** ABOUT THIS TASK **
Read through the entries below and copy each line where "QRELSAEELYELADRAGELDDATLRRIARALGAASIEPDPFRPHAYSVRSRRGFRYRIFVKDGRITIIIPV" turns up.

Records from a dataset
****************

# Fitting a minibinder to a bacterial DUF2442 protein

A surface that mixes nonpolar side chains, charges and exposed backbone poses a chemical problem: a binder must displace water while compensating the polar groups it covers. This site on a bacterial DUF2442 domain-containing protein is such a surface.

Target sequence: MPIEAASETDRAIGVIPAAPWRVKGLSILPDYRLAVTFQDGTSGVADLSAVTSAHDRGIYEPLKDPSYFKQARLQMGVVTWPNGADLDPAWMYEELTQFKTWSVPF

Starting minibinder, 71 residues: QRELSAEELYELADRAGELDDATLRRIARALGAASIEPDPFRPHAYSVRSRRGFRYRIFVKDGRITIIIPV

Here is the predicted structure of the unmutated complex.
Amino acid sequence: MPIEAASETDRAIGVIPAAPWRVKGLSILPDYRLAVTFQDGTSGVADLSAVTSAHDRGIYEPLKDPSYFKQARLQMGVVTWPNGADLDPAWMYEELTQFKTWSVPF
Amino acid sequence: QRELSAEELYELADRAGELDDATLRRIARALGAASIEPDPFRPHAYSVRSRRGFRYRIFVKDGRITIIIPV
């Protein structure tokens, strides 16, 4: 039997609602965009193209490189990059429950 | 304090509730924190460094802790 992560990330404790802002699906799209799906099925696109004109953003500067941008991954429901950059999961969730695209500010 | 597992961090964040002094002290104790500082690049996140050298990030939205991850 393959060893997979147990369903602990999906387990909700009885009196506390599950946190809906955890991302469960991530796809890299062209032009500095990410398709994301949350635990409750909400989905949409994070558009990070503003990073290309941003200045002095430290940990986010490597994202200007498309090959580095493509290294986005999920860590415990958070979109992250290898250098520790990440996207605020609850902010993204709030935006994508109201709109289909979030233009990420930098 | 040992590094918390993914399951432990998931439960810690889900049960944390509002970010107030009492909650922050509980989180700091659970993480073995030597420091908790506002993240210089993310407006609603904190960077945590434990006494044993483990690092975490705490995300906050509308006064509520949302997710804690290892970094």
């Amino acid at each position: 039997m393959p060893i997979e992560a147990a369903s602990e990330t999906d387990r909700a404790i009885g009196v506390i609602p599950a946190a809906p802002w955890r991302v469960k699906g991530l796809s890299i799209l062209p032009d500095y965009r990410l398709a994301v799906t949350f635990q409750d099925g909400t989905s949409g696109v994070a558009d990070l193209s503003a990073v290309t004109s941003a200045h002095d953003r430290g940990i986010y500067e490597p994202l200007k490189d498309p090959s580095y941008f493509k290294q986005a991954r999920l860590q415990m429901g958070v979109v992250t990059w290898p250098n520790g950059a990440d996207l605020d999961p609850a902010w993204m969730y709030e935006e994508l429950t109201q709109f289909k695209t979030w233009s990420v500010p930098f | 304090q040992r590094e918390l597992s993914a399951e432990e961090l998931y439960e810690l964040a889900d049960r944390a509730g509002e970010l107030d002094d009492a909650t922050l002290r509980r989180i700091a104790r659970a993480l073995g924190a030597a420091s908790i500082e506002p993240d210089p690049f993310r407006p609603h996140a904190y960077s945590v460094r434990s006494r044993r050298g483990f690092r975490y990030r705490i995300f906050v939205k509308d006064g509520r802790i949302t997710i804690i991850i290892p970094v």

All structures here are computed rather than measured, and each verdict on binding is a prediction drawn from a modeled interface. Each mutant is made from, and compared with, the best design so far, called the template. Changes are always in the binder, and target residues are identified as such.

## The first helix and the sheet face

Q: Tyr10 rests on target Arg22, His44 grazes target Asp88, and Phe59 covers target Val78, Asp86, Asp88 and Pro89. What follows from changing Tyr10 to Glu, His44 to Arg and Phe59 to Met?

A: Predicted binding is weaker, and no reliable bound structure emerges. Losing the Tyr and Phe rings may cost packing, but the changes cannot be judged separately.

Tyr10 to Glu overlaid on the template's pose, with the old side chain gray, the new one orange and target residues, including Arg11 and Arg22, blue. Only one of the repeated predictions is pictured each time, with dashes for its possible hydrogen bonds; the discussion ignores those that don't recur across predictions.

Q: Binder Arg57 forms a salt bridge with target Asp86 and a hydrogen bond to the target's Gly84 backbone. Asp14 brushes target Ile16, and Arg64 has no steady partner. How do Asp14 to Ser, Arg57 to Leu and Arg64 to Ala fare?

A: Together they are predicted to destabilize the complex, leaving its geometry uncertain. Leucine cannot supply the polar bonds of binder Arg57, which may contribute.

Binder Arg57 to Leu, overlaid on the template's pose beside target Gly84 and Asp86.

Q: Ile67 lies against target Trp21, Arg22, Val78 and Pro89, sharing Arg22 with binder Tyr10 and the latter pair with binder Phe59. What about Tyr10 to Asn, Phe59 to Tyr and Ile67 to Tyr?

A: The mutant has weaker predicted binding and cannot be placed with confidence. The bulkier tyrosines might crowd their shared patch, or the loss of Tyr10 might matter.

****************

** OUTPUT OF THE TASK **
Starting minibinder, 71 residues: QRELSAEELYELADRAGELDDATLRRIARALGAASIEPDPFRPHAYSVRSRRGFRYRIFVKDGRITIIIPV
Amino acid sequence: QRELSAEELYELADRAGELDDATLRRIARALGAASIEPDPFRPHAYSVRSRRGFRYRIFVKDGRITIIIPV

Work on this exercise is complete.